Proline-Proline-Glutamic acid (PPE) protein Rv1168c of Mycobacterium tuberculosis augments transcription from HIV-1 long terminal repeat promoter

Abstract

Cells of the monocyte/macrophage lineage are shown to play a role in the pathogenesis of Human Immunodeficiency Virus (HIV). The incidence of HIV type 1 (HIV-1) infection is found to be accelerated in people infected with Mycobacterium tuberculosis, but the mechanism by which mycobacterial protein(s) induces HIV-1 LTR trans-activation is not clearly understood. We describe here that the M. tuberculosis PPE protein, Rv1168c (PPE17) can augment transcription from HIV-1 LTR in monocyte/macrophage cells. Rv1168c interacts specifically with Toll-like receptor-2 (TLR2) resulting in downstream activation of nuclear factor-κB (NF-κB) resulting in HIV-1 LTR trans-activation. Another PPE protein, Rv1196 (PPE18) was also found to interact with TLR2, but had no effect on HIV-1 LTR trans-activation because of its inability to activate NF-κB signaling pathway.

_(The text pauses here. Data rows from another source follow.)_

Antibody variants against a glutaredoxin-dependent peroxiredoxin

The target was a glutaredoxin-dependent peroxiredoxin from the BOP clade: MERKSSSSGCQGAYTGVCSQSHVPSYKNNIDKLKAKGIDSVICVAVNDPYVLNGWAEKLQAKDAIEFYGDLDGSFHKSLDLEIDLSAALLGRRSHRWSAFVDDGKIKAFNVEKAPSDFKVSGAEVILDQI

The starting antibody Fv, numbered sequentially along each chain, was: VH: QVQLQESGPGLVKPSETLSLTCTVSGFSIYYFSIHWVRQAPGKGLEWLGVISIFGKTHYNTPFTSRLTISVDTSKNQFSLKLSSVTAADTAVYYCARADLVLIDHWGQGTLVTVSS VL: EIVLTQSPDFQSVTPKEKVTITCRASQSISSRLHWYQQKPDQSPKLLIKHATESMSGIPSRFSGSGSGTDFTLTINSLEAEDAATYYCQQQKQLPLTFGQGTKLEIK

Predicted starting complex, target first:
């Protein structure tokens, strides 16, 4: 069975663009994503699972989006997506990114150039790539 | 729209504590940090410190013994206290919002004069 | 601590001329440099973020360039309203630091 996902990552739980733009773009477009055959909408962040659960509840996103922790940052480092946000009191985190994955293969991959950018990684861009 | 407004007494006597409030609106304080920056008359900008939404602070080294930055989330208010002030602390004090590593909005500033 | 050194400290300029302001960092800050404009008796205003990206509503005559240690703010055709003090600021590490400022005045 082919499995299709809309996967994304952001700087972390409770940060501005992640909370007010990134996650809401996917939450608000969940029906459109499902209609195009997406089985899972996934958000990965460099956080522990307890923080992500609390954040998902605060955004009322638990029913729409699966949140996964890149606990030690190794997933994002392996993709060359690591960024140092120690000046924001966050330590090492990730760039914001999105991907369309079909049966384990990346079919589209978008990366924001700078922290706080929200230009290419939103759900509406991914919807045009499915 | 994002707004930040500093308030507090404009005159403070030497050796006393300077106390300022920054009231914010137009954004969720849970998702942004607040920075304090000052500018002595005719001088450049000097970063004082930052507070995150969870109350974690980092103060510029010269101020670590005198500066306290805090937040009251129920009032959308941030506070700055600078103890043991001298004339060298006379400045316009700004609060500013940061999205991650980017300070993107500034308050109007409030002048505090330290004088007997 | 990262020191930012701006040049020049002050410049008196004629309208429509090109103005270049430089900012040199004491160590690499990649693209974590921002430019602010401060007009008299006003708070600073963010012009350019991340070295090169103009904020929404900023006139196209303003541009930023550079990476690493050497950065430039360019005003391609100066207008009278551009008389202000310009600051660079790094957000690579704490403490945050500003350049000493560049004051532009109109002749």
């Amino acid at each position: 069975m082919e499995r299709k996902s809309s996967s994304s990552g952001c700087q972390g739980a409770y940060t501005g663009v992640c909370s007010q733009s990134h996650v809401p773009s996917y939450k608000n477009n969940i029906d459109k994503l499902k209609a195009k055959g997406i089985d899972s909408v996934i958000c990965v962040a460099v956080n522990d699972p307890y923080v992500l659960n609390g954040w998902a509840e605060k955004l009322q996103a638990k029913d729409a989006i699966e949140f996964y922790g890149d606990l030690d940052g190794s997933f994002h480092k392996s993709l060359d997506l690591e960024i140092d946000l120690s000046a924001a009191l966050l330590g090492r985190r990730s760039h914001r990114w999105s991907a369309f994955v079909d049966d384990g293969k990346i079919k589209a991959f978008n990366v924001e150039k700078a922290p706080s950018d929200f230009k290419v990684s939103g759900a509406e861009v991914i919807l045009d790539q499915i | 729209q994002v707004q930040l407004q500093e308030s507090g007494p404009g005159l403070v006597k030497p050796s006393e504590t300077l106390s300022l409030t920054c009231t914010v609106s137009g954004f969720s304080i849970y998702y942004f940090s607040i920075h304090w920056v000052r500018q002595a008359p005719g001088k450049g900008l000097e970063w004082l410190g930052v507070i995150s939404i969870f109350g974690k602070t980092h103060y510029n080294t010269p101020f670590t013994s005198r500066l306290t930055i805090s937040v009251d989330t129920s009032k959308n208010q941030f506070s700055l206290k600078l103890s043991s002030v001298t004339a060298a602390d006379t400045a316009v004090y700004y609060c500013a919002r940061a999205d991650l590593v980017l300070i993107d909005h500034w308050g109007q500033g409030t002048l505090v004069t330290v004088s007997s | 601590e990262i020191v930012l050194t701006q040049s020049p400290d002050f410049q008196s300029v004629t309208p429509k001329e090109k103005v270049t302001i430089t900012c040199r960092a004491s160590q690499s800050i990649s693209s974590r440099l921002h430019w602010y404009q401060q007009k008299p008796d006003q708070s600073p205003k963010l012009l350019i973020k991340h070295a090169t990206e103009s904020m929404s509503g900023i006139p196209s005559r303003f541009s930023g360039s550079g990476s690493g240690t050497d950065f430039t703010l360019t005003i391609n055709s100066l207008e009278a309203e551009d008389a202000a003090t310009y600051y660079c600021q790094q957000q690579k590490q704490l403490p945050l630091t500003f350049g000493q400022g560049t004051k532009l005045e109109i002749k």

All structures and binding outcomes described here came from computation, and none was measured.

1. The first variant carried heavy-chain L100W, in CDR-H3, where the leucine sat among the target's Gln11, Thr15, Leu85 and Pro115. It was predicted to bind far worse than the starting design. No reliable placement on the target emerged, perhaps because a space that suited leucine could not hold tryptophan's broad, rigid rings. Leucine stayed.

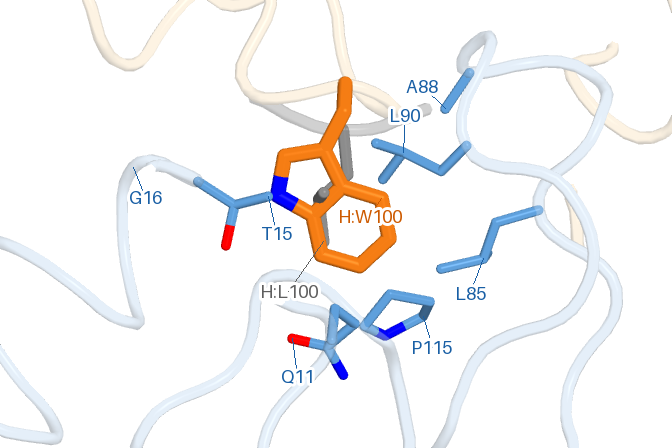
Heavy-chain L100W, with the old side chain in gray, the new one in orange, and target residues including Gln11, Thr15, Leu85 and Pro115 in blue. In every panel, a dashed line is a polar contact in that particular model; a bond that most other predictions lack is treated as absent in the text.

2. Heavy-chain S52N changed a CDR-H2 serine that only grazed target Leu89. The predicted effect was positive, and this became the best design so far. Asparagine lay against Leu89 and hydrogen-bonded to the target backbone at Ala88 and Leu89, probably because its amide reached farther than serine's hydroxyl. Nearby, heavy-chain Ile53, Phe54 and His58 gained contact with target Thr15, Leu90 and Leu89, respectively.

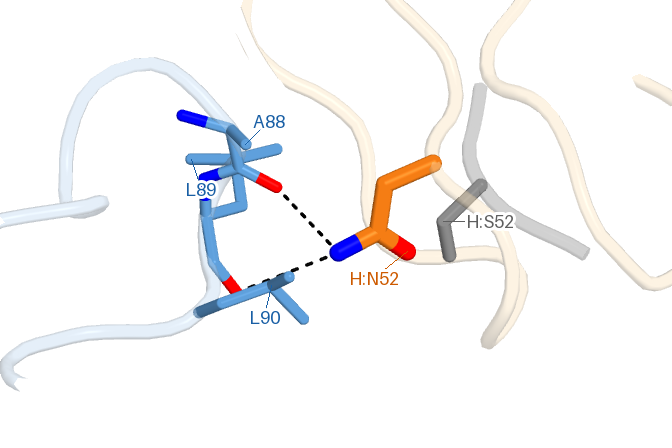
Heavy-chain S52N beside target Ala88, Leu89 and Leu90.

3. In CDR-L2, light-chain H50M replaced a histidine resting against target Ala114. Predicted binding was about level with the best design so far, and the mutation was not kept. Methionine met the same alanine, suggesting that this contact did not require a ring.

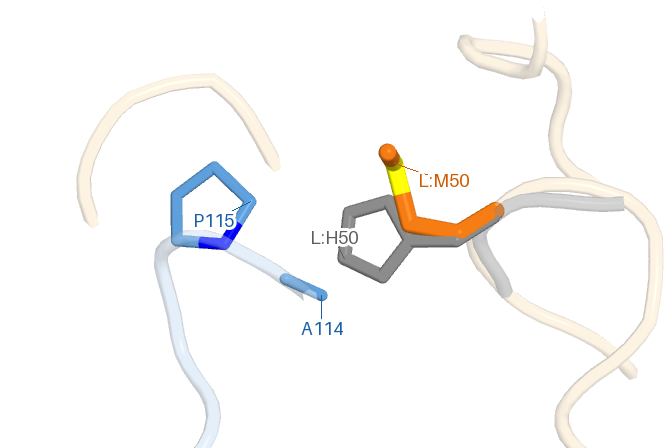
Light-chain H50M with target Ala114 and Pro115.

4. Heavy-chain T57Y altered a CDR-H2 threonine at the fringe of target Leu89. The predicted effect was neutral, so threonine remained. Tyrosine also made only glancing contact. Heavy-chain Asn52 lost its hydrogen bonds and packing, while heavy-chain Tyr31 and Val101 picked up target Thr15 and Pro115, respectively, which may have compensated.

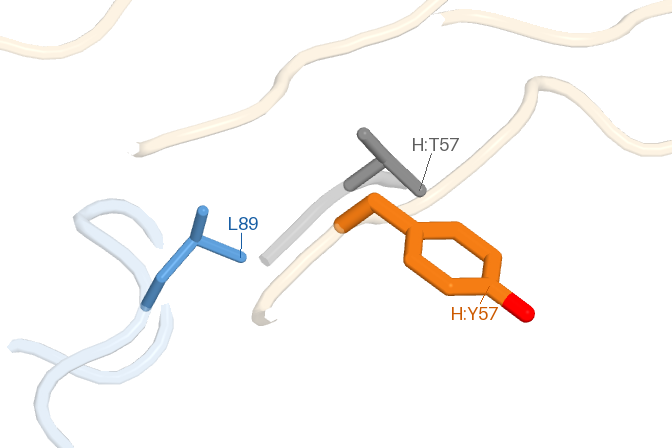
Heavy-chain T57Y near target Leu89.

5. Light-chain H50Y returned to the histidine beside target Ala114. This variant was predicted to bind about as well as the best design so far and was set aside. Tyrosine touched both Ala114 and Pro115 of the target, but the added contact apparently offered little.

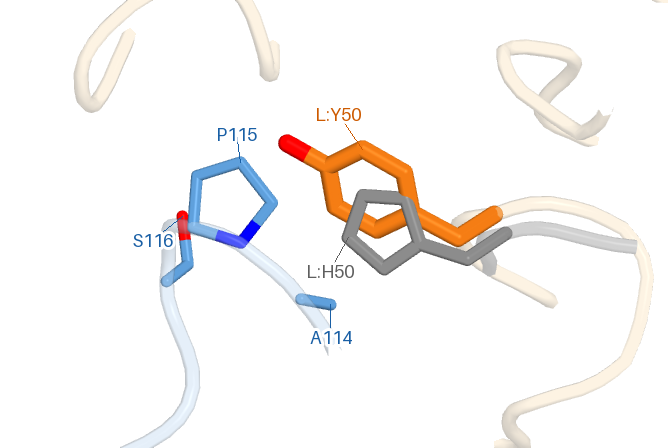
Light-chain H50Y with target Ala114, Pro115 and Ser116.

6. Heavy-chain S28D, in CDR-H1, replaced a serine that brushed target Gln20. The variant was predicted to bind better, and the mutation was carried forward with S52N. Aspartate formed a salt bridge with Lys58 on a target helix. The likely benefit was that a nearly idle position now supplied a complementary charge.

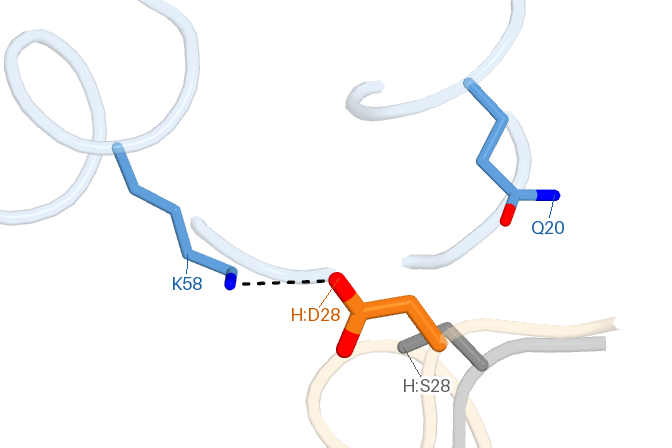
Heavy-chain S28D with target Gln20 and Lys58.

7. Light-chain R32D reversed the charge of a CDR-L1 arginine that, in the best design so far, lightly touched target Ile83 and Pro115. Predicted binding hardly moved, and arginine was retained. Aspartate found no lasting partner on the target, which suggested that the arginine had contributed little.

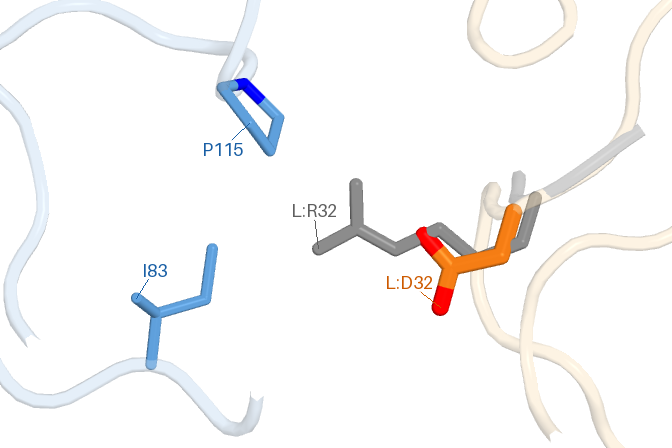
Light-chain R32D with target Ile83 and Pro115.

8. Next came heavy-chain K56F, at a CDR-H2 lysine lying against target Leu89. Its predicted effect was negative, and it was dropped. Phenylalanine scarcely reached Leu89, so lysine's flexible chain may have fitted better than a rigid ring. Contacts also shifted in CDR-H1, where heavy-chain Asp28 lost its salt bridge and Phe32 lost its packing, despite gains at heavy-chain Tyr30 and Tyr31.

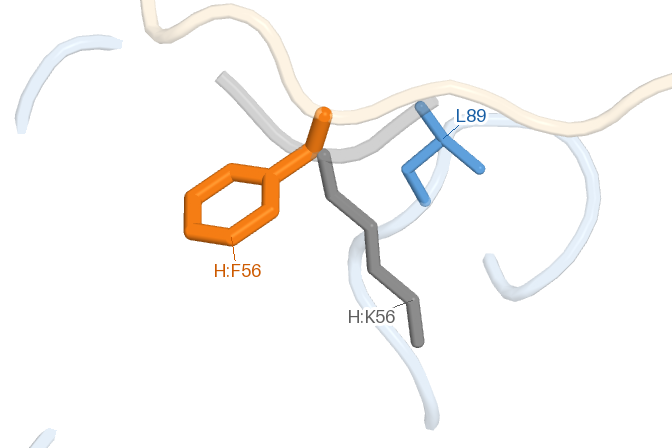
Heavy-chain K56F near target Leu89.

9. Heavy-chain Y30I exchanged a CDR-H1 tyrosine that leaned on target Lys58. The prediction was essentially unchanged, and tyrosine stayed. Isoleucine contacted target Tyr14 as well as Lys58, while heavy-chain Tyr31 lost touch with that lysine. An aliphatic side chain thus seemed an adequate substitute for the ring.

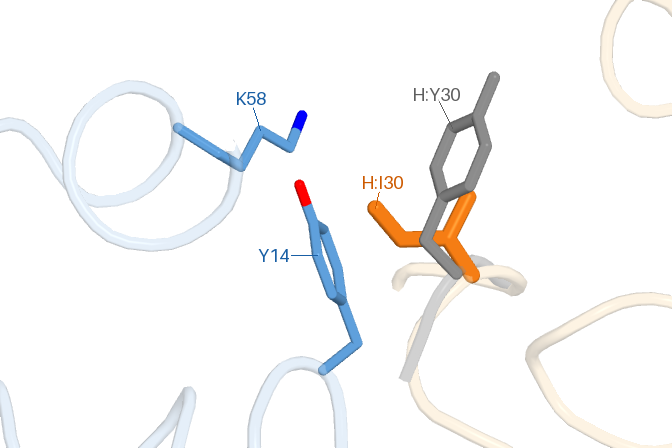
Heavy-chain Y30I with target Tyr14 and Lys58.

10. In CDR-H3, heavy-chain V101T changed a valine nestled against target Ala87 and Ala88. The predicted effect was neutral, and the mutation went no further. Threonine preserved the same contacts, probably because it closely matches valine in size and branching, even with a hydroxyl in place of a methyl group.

In silico docking analyses and mutation experiments have revealed that the N-terminal domain of Rv1168c specifically interacts with the Leucine Rich Repeats (LRR) 15∼20 domain of TLR2 and this site of interaction is different from that of Rv1196 protein (LRR 11∼15 domain), indicating that the site of interaction on TLR2 dictates the downstream signaling events leading to activation of NF-κB. This information may help in understanding the mechanism of pathogenesis of HIV-1 during M. tuberculosis co-infection.